Nonetheless, several original shows have clicked with female viewers, who make up 60 percent of the ABC Family audience. “Wildfire,” a drama series set in the world of thoroughbred racing, was the third-highest-rated show in its time slot on basic cable among women 18 to 49, and “Beautiful People,” a drama series about a single mother who moves to New York with her two daughters, was the sixth-highest-rated show among women ages 18 to 34.

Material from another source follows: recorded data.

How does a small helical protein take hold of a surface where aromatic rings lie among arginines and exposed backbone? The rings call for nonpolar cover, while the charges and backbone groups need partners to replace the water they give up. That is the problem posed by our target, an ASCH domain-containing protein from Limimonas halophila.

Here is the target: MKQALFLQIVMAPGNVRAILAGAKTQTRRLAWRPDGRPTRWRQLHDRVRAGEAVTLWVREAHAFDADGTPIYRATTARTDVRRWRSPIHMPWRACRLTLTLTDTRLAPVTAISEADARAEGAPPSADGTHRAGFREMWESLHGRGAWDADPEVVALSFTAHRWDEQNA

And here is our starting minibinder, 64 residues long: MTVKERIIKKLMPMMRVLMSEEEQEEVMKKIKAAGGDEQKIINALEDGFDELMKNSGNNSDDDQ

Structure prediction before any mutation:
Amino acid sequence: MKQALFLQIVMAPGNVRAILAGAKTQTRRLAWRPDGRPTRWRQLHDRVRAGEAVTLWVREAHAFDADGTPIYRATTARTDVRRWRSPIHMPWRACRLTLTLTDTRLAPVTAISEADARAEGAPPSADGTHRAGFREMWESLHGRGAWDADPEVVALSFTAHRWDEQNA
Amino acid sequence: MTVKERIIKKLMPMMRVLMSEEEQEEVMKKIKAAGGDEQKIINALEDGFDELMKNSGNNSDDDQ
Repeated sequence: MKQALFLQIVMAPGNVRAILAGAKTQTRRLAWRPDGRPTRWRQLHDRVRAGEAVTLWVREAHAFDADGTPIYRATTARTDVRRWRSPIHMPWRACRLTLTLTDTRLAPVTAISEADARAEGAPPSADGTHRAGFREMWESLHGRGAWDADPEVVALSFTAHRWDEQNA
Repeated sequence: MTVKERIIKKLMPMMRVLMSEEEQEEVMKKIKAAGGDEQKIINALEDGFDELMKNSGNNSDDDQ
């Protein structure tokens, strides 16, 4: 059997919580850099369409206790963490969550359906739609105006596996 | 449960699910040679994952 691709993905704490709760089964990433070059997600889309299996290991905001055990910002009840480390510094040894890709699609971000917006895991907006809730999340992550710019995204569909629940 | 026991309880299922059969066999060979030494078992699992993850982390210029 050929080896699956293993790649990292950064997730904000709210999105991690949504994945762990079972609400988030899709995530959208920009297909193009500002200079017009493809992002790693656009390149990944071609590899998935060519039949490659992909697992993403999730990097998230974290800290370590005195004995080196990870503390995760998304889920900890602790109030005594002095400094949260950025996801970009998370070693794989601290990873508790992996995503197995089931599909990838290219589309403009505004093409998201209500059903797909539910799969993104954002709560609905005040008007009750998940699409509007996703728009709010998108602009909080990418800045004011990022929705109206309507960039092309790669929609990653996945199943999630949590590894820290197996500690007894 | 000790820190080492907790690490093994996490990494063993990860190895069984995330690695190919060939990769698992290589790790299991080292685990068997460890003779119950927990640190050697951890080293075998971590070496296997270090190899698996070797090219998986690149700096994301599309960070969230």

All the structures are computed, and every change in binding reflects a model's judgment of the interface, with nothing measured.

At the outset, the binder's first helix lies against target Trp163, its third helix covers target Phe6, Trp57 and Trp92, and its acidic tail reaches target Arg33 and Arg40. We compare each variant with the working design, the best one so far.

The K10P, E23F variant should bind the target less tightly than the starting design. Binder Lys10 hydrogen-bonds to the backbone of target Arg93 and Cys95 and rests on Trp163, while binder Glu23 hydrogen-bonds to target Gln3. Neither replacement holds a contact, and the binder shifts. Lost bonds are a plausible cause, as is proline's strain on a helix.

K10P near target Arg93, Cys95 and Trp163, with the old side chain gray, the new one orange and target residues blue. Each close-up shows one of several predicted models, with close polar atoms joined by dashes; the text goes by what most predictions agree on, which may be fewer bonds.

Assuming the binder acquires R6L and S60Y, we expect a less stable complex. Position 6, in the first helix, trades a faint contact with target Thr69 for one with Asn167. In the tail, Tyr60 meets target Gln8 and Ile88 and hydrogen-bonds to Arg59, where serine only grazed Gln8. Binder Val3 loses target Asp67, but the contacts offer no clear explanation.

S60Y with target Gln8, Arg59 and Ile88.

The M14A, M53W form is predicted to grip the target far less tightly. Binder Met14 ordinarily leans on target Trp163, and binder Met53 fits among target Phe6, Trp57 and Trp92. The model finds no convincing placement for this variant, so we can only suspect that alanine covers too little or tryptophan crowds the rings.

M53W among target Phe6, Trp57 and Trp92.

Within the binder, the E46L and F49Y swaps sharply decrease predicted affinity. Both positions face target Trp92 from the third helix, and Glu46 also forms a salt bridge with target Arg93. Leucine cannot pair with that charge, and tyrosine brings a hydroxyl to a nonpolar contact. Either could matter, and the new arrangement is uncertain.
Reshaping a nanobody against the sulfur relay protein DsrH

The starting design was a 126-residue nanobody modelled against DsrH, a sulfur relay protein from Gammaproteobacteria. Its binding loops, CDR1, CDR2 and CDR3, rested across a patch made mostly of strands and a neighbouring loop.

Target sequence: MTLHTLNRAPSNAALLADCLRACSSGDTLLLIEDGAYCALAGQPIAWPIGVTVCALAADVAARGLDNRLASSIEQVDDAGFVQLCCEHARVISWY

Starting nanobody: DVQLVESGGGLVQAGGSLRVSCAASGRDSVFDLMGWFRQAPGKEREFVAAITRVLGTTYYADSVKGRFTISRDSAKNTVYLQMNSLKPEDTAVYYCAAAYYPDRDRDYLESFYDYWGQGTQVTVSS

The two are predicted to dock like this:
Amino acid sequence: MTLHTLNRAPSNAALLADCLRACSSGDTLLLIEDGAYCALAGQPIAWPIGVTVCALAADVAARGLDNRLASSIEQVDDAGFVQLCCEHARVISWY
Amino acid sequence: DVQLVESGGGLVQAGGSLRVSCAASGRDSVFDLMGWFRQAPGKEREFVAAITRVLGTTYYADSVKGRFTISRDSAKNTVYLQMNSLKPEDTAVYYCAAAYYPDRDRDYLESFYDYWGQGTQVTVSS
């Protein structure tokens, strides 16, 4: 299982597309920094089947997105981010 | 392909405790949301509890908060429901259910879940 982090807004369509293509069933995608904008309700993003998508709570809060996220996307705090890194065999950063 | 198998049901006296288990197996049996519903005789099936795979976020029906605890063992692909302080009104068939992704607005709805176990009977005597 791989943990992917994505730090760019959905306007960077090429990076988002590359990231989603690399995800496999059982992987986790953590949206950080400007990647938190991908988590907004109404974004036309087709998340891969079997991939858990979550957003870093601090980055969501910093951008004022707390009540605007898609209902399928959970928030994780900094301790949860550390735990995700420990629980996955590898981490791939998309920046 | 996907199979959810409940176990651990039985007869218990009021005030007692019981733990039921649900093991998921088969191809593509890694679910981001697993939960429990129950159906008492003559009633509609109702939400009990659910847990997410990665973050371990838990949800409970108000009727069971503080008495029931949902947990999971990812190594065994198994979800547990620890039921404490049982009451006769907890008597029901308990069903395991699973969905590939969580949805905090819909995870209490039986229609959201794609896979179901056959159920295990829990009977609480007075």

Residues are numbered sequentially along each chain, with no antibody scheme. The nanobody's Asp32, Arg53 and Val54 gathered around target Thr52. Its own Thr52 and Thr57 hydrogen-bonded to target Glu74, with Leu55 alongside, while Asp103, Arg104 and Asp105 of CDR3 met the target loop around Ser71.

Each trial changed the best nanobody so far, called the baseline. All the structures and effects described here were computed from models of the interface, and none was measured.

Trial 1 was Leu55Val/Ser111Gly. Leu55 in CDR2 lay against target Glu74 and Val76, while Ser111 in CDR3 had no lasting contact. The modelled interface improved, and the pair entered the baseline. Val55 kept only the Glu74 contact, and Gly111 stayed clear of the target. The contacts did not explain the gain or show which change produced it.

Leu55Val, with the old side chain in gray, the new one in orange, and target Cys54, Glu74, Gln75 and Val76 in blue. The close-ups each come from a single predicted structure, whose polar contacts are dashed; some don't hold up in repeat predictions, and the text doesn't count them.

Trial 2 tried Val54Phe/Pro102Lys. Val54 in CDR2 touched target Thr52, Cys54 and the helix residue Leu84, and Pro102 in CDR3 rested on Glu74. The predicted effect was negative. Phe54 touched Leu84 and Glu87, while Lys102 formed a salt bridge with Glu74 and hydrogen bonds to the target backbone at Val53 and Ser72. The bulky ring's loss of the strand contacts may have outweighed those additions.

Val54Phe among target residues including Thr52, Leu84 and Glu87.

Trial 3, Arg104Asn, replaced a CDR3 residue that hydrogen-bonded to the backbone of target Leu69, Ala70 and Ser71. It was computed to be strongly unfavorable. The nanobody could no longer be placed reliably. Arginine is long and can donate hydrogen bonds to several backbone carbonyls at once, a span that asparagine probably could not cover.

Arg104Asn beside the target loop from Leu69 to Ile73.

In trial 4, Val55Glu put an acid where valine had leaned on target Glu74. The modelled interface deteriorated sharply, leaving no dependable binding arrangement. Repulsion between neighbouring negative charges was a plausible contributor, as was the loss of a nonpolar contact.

“At a pitch,” Ms. Juergens said, “we ask, will it appeal to our current audience? We want something that won’t inherently alienate men. We don’t want to lose them. We don’t want to lose the audience we have. We’re trying to create an environment where contemporary American families recognize themselves.”
Two-thirds of the new shows debuting on ABC Family in 2006 will have male leads, Ms. Juergens said, and the programming unit-formerly all female-recently had its own male debut. “We just hired a man [Fred Lidskog] as manager of programming for the male sensibility. Women tend to relate in a specific way, and to get a guy’s voice to break it up is more interesting to me.”
At the 4-year-old Hallmark Channel, understanding the brand is key, said David Kenin, executive VP of programming.
“Hallmark is 100 years old, and it’s done many self-evaluations,” Mr. Kenin said. “A lot of the characteristics of Hallmark are themes women respond to: family, character, relationships, celebrations. All those things relating to trust are part of Hallmark’s brand. We couldn’t do ‘Desperate Housewives’-that’s contrary to the brand.”
Kenin is an equal opportunity programming chief. He said that when he joined Hallmark three years ago the network audience was more female. “But it was a small audience,” he said. “I believed we would increase the number of women watching us by increasing the number of men.”
The plan seems to be working. From October 2004 to October of this year, Hallmark added more viewing households than any other ad-supported cable net.
Still, roughly 60 percent of Hallmark’s audience is female, a fact not lost on Mr. Kenin. “We have four movies, all starting with the word ‘love,'” he said.